Extracted records.
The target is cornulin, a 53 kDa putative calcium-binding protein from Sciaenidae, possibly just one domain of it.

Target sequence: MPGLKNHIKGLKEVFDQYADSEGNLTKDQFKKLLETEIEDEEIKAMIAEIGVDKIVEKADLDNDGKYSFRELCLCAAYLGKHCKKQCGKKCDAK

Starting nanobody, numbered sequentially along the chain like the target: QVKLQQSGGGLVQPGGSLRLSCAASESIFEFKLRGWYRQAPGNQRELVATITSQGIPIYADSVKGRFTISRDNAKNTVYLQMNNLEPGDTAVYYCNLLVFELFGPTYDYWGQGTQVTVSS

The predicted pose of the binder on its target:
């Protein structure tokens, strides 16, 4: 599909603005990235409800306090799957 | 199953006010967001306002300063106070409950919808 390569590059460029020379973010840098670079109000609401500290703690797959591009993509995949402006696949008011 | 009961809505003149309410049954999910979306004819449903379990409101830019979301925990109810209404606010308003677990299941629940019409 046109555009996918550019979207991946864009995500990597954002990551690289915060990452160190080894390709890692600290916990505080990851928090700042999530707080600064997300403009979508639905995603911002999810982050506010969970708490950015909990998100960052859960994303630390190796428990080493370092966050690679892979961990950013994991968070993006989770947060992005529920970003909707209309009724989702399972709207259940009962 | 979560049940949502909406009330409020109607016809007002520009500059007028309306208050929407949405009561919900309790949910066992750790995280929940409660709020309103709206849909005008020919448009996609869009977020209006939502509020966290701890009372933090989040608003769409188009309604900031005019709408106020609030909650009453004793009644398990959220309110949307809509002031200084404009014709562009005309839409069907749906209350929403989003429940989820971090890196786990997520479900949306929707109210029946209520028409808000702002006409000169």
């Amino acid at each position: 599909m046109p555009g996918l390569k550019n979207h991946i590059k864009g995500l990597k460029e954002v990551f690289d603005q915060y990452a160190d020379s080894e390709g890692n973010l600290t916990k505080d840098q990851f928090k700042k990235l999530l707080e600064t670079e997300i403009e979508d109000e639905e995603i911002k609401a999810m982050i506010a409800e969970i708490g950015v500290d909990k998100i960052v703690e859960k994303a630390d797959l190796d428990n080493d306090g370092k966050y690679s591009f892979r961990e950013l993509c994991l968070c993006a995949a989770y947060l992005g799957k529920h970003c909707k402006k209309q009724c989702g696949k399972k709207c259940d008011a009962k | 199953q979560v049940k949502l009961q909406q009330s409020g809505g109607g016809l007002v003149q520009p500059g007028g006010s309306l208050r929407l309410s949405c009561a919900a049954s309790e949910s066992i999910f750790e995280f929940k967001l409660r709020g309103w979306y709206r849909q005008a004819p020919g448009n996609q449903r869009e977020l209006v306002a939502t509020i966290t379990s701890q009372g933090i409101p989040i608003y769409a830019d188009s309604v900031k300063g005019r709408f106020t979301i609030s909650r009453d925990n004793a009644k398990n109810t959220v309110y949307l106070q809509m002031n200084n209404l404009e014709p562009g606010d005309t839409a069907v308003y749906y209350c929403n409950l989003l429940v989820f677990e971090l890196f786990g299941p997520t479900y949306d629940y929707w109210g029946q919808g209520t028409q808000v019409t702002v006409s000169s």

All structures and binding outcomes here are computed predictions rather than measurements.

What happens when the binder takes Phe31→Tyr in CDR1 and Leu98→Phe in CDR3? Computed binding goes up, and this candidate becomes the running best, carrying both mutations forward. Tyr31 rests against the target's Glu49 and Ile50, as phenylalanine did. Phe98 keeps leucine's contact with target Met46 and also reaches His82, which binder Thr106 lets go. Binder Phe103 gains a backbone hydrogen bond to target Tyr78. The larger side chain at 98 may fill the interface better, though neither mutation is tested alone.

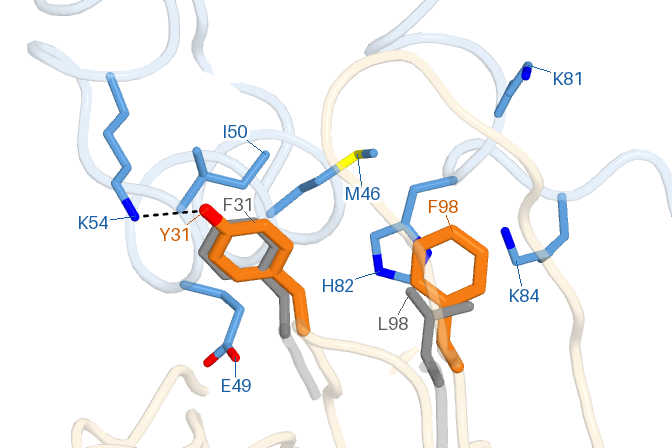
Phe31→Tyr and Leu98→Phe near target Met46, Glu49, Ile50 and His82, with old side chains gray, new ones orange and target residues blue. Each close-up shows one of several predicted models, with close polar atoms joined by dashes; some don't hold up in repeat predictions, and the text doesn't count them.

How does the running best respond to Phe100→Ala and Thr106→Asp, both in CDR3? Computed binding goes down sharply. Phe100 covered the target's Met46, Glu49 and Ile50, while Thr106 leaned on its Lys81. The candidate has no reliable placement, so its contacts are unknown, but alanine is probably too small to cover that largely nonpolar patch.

What needs to be done.
Go through the listing above and copy each line in which the string "candidate" is found.

Answer box.
What happens when the binder takes Phe31→Tyr in CDR1 and Leu98→Phe in CDR3? Computed binding goes up, and this candidate becomes the running best, carrying both mutations forward. Tyr31 rests against the target's Glu49 and Ile50, as phenylalanine did. Phe98 keeps leucine's contact with target Met46 and also reaches His82, which binder Thr106 lets go. Binder Phe103 gains a backbone hydrogen bond to target Tyr78. The larger side chain at 98 may fill the interface better, though neither mutation is tested alone.
How does the running best respond to Phe100→Ala and Thr106→Asp, both in CDR3? Computed binding goes down sharply. Phe100 covered the target's Met46, Glu49 and Ile50, while Thr106 leaned on its Lys81. The candidate has no reliable placement, so its contacts are unknown, but alanine is probably too small to cover that largely nonpolar patch.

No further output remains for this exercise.